上院の役割

EU離脱法案が送られてきた上院は15の大きな修正を行った。この法案は下院に返ってきてさらに審議されるが、現状では、その修正の多くが下院でも認められる方向にある。そのため、メイ政権は、この法案の下院での審議を遅らせている

上院は下院と異なり、公選で選ばれていない。上院には780人の議員がいるが、メイ首相率いる保守党の議員は244人。上院では最大政党だが、過半数を大きく下回る。そのため、この法案の修正は、政府の意思に反してなされた。

上院に行く前に下院で審議された際には、保守党と閣外協力している民主統一党(DUP)が、ほぼまとまって法案を進めることができたが、それが今や難しい状態となっている。下院でその修正を覆すことは、保守党内のソフトな離脱派と労働党らの野党が組むと難しいと見られている。保守党内のソフトな離脱派の決意が非常に強くなっているためだ。そうなればメイ首相がこれまで主張してきた、EUの単一市場と関税同盟を離脱するという目標の達成が難しいこととなる。一方、もしメイ首相がソフトな離脱に傾くと、保守党らの強硬離脱派は、メイ政権を不信任することも辞さない構えだ。

もし、上院と下院の見解が異なるということなると、上院と下院の間の、ピンポンと呼ばれる二つの院を行き来する状態となる可能性がある。問題は時間がないことだ。10か月後の来年3月29日にはイギリスはEUを離脱する。そのため、欧州議会とイギリス議会の承認を事前に得るため、離脱合意などを今秋までになされなければならないのである。

メイ首相が昨年6月に総選挙を実施したことの理由には、下院で大勝し、過半数を大幅に増加させること以外に、総選挙で勝利した政党のマニフェストでの約束を上院が尊重するという慣習があることがあった。しかし、事前の予想に反し、メイ保守党は議席を減らして過半数を割り、DUPの閣外協力で政権を運営していく羽目に陥り、その慣習に期待することができなくなった。
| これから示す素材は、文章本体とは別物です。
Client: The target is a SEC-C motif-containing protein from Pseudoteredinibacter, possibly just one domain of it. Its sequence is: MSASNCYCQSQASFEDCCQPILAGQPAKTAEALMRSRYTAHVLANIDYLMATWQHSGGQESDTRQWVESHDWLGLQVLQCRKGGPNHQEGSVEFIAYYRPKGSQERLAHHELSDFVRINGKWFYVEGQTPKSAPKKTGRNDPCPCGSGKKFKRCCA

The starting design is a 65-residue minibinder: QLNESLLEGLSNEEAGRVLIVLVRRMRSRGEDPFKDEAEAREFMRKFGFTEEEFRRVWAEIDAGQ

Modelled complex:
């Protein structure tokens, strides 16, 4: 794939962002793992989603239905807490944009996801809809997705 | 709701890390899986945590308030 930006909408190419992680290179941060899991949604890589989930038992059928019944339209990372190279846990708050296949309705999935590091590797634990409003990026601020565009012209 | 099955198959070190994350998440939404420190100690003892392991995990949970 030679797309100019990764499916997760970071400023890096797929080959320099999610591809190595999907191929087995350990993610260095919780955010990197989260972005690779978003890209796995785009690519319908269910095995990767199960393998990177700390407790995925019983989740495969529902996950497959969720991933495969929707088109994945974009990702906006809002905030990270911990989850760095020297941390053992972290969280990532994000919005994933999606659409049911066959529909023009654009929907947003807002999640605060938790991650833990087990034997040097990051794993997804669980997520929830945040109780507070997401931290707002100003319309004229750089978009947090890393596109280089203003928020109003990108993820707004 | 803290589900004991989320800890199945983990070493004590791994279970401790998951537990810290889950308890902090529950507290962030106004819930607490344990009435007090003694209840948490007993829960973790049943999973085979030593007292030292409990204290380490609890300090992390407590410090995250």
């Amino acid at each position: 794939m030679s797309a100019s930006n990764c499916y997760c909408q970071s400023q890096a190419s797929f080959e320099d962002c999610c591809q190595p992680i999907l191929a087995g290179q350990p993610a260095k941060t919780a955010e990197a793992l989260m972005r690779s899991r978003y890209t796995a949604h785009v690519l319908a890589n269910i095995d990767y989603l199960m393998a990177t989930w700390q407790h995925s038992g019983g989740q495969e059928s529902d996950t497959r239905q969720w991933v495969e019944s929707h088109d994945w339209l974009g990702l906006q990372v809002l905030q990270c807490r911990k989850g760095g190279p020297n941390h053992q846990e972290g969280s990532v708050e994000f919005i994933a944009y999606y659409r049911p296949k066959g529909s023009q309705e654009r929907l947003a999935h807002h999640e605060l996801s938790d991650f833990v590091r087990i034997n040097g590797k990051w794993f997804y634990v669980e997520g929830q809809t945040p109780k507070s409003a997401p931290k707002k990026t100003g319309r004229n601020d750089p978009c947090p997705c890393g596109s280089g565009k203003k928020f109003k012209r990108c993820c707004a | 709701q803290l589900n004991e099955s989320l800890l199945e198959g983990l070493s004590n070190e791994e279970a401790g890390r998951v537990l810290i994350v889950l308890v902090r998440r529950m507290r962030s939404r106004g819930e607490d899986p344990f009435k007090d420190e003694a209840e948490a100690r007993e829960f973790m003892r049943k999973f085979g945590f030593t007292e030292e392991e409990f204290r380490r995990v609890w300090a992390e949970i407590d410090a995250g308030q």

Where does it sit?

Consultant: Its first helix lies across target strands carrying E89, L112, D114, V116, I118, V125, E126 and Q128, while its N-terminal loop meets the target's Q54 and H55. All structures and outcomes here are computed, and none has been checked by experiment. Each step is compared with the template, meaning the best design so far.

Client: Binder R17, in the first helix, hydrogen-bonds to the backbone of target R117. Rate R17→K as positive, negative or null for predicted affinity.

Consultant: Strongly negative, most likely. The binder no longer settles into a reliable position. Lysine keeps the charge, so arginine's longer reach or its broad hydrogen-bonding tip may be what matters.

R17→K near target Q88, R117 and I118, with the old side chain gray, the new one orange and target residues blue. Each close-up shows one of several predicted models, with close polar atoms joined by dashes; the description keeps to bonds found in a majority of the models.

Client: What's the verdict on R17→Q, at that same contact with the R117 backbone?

デイリーメール紙が世論調査会社ComResと協力して行った世論調査によると、任命された一代貴族の多い上院は、79%の有権者が、元政治家やその近しい人たちで占められていると見ており、76%は、国民の意思と異なる考えを持っていると見ている。それでも上院を廃止してしまうべきだとする人は24%に過ぎない。廃止すべきだという人で、最も多いのは55歳から64歳の人たちの31%、最も少ないのは18歳から34歳のわずか14%である。上院に一定の役割を期待している人たちは、特に若い人たちに多いようだ。